Hal itu dikatakan Fitri, terkait dengan ragam tanggapan yang muncul atas keputusan Mendikbud Anies Baswedan yang mewacanakan penghentian K-13. Fitri menilai, K-13 sudah baik untuk diterapkan di sekolah. Bahkan Fitri mengatakan, dengan K-13 siswa juga lebih dapat berperan aktif dalam proses belajar mengajar. “Ruang belajar tak hanya dalam kelas, sehingga guru hanya melihat kegiatan siswa. Sebenarnya bagus untuk K-13 ini, hanya mungkin belum sempurna saja, masih ada kekurangannya,” ungkapnya.

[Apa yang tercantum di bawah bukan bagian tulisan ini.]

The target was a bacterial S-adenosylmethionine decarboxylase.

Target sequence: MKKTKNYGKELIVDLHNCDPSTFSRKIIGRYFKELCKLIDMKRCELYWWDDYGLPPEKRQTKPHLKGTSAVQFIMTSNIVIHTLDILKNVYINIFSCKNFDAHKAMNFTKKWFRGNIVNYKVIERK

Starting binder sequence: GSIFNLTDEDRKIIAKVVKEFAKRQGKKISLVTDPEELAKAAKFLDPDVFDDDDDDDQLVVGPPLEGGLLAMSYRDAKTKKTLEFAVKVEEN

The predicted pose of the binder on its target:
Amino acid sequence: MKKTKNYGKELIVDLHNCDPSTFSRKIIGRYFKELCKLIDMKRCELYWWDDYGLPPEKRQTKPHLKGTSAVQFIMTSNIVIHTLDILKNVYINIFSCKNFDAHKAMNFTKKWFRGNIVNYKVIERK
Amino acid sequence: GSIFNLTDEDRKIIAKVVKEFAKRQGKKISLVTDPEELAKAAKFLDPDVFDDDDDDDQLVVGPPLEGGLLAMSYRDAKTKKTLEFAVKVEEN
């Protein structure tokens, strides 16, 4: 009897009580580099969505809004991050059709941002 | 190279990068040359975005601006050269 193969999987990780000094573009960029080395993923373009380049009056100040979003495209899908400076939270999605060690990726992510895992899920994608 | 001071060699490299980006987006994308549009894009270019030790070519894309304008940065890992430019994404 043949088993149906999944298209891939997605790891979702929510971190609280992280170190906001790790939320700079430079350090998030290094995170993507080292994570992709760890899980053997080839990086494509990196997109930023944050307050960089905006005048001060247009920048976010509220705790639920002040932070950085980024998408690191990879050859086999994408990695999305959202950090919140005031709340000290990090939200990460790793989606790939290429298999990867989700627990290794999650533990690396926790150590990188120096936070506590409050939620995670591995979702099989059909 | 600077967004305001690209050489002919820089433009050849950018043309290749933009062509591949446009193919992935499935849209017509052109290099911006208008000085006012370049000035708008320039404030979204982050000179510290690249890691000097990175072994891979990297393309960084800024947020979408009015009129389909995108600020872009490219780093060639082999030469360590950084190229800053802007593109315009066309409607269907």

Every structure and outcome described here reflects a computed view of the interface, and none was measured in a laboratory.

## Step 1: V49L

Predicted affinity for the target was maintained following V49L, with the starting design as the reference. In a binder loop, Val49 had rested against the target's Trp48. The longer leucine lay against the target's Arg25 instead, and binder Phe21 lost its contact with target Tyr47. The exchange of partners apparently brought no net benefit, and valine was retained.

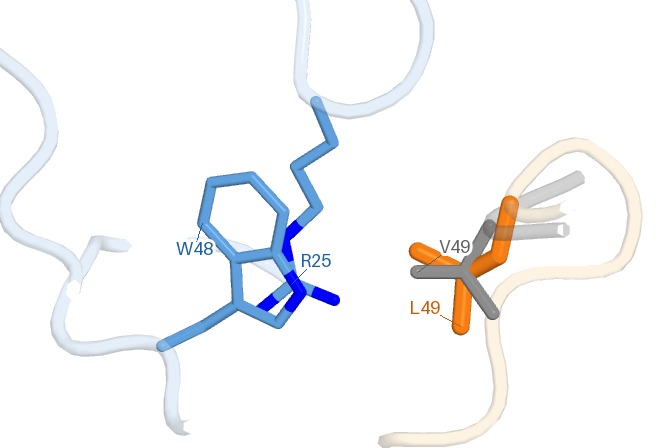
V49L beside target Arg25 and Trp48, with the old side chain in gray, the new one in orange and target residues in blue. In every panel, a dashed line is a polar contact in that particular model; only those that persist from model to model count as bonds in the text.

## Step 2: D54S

Menurut Fitri, Mendikbud tak menghentikan K-13. Seharusnya, Menteri Anies hanya menyempurnakan agar K-13 lebih baik. Namun Fitri memngakui diantara guru masih mengalami kesulitan dalam penilaian. “Penilaian yang agak merepotkan. Seperti untuk penilaian etika harus ditulis per lembar untuk satu siswa. Sementara kita satu kelas ada 40 siswa. Disinilah letak kesulitannya,” ungkap fitri.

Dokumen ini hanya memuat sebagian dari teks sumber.